The Granger causality results overall show a generally stronger sentiment transmission in the stock market than in the cryptocurrency market. The impact of sentiment on social media is found to have important links to economic news sentiments, which have spillovers to market sentiment; and both economic news sentiment and market sentiment have connectedness to the returns of the S&P 500. This trend indicates that peoples’ sentiment moves via a series of interlinked channels and influences stock market behavior. The cryptocurrency market, by contrast, has a more restricted causal network, predominantly focused on the causality between market sentiments and cryptocurrency returns.
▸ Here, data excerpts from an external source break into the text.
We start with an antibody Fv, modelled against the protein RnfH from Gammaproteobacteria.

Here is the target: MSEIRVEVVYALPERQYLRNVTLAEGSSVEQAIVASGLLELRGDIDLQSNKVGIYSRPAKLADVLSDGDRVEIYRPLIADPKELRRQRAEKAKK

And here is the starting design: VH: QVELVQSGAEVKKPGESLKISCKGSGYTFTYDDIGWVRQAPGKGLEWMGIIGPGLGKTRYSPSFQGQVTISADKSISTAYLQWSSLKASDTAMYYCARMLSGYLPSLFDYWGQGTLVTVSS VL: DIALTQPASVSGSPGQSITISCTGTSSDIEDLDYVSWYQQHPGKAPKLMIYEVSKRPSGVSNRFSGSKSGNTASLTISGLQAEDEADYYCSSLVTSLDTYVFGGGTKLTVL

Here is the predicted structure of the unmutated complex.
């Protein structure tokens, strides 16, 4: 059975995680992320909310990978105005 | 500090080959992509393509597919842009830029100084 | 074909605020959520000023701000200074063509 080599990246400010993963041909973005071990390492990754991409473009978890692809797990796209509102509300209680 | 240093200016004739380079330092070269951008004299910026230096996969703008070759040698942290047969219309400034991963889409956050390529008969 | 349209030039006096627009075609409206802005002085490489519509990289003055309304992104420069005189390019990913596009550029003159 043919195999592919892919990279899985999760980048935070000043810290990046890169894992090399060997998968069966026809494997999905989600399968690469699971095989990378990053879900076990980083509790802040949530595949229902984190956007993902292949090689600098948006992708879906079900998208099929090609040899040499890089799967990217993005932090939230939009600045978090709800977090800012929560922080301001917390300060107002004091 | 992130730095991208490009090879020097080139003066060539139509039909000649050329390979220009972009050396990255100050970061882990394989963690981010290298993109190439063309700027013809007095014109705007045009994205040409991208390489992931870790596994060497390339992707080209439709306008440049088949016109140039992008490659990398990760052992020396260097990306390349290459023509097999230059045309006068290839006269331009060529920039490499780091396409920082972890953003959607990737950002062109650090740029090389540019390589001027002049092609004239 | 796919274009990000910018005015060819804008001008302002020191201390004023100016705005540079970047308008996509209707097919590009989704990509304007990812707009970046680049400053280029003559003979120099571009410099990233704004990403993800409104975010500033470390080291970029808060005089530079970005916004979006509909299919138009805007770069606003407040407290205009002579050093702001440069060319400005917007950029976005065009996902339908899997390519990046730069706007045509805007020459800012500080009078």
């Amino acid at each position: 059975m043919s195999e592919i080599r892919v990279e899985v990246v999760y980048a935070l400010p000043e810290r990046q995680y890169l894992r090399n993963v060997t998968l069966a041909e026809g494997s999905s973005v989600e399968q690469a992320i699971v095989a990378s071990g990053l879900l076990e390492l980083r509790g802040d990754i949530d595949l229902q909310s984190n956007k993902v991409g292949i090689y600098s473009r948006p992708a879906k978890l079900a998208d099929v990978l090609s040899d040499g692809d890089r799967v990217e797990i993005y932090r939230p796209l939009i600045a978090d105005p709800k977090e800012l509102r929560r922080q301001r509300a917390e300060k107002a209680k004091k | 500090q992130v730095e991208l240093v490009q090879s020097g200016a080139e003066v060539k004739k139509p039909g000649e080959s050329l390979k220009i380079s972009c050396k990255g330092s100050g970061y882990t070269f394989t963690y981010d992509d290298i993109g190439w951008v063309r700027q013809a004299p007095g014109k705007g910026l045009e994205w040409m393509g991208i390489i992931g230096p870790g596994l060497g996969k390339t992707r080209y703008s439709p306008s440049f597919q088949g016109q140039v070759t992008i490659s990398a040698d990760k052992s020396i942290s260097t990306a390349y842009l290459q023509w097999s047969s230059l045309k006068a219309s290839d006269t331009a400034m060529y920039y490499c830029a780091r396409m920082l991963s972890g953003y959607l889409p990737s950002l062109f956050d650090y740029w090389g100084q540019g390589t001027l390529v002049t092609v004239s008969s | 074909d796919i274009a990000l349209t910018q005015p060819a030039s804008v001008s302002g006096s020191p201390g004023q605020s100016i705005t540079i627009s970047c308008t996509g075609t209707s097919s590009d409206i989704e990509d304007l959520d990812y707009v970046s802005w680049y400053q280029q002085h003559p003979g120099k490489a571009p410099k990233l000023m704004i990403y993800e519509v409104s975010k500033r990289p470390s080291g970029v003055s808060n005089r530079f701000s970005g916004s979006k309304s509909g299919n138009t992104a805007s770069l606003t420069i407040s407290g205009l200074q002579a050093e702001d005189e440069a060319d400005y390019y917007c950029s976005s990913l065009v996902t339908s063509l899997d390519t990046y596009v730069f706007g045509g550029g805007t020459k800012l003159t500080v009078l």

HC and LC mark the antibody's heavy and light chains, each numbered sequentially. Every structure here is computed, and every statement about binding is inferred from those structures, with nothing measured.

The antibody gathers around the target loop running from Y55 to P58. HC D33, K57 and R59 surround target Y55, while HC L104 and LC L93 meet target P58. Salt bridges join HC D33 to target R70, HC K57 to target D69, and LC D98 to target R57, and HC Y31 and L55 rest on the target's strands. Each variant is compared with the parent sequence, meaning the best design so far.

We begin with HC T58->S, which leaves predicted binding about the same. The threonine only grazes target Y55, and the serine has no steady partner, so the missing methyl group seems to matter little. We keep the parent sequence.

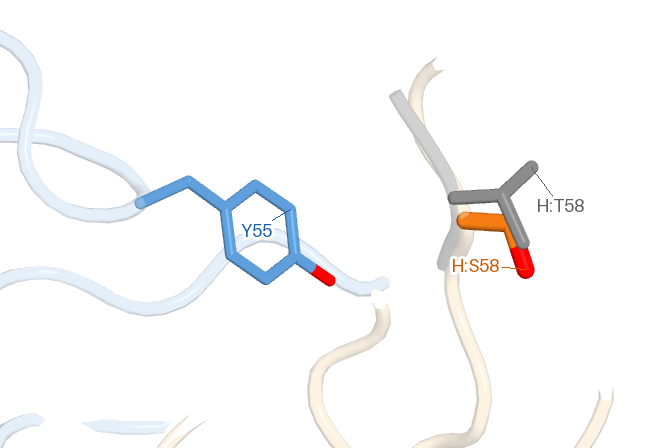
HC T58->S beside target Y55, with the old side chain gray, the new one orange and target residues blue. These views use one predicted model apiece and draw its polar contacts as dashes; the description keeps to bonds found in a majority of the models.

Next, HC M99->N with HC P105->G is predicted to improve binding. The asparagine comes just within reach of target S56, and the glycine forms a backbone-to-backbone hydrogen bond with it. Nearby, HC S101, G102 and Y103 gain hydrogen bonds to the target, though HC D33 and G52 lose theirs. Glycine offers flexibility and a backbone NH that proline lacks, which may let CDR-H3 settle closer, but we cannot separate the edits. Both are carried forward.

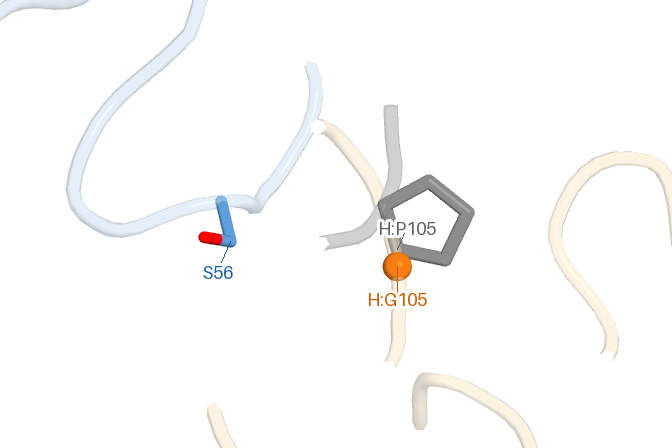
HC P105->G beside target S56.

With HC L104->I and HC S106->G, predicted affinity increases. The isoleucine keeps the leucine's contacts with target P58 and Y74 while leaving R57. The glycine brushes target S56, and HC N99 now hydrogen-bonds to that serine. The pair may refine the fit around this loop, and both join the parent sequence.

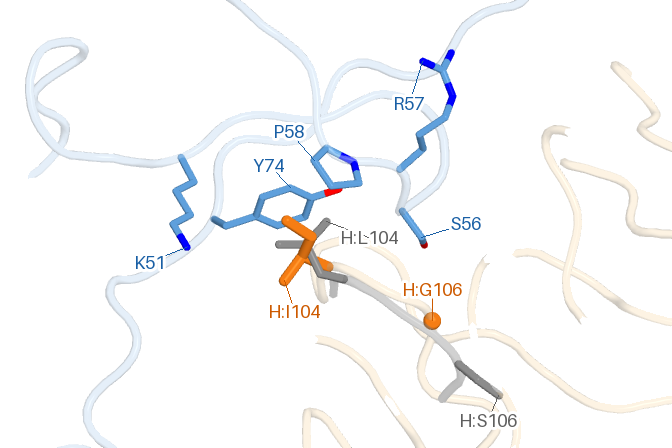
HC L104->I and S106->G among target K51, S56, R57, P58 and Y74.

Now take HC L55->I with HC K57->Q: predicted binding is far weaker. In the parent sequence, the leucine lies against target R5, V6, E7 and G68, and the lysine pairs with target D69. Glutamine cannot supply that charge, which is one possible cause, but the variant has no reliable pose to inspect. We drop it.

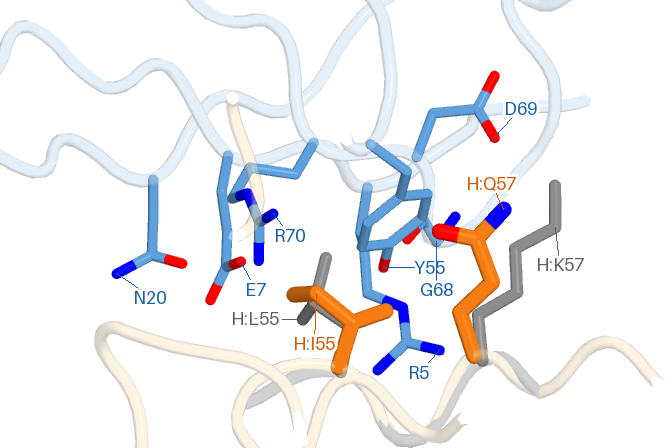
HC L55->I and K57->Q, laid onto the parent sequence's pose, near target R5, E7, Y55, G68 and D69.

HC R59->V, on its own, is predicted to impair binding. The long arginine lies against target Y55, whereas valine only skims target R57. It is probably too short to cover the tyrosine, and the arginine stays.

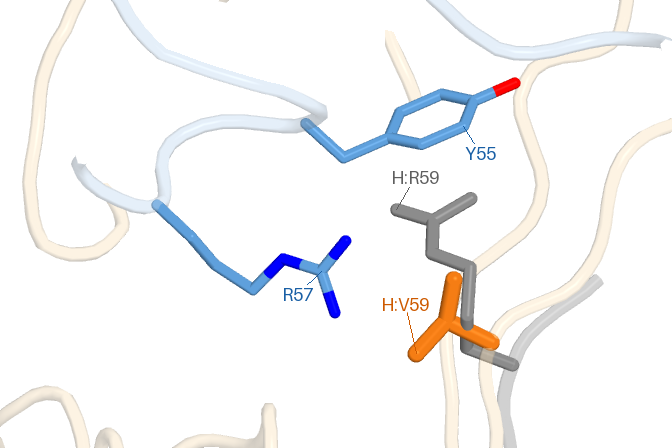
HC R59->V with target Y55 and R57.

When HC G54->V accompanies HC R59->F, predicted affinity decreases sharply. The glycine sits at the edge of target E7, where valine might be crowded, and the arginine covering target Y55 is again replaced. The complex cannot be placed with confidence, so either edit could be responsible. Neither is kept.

The results reveal a significant disparity in the two markets, stock versus cryptocurrencies. The stock market is more influenced by the informational and economic outlooks because the stock market is still linked to the real economy, and the performance of companies, business expectations and the investments that institutions are making. The cryptocurrency market, on the other hand, seems more sentiment-driven at the market level, with weaker direct one-to-one relationships between the economic news sentiments.
The bi-directional relationships in this study also warrant that sentiments and returns should not be considered as one-directional relationships. Sentiments are not the only factor driving market movements. They also influence opinion in the long run. The feedback process is significant to investors, policymakers, analysts, and researchers because it demonstrates market behavior developing via the ongoing exchange of information, interpretation, and price change.
Overall, the Granger causality findings reaffirm that there is dynamic sentiment transmission among financial markets and support the notion of significant differences between the behavior of stock and cryptocurrency markets. The S&P 500 is well-integrated with economic news and market sentiments as it is closely aligned with the overall economic system. There is a smaller causal structure around cryptocurrency returns, primarily associated with market sentiment. This finding, in turn, confirms that it is the sentiment and informational breadth that dominates the behavior of stock markets while sentiment-return dynamics continue to have a stronger impact in cryptocurrency markets.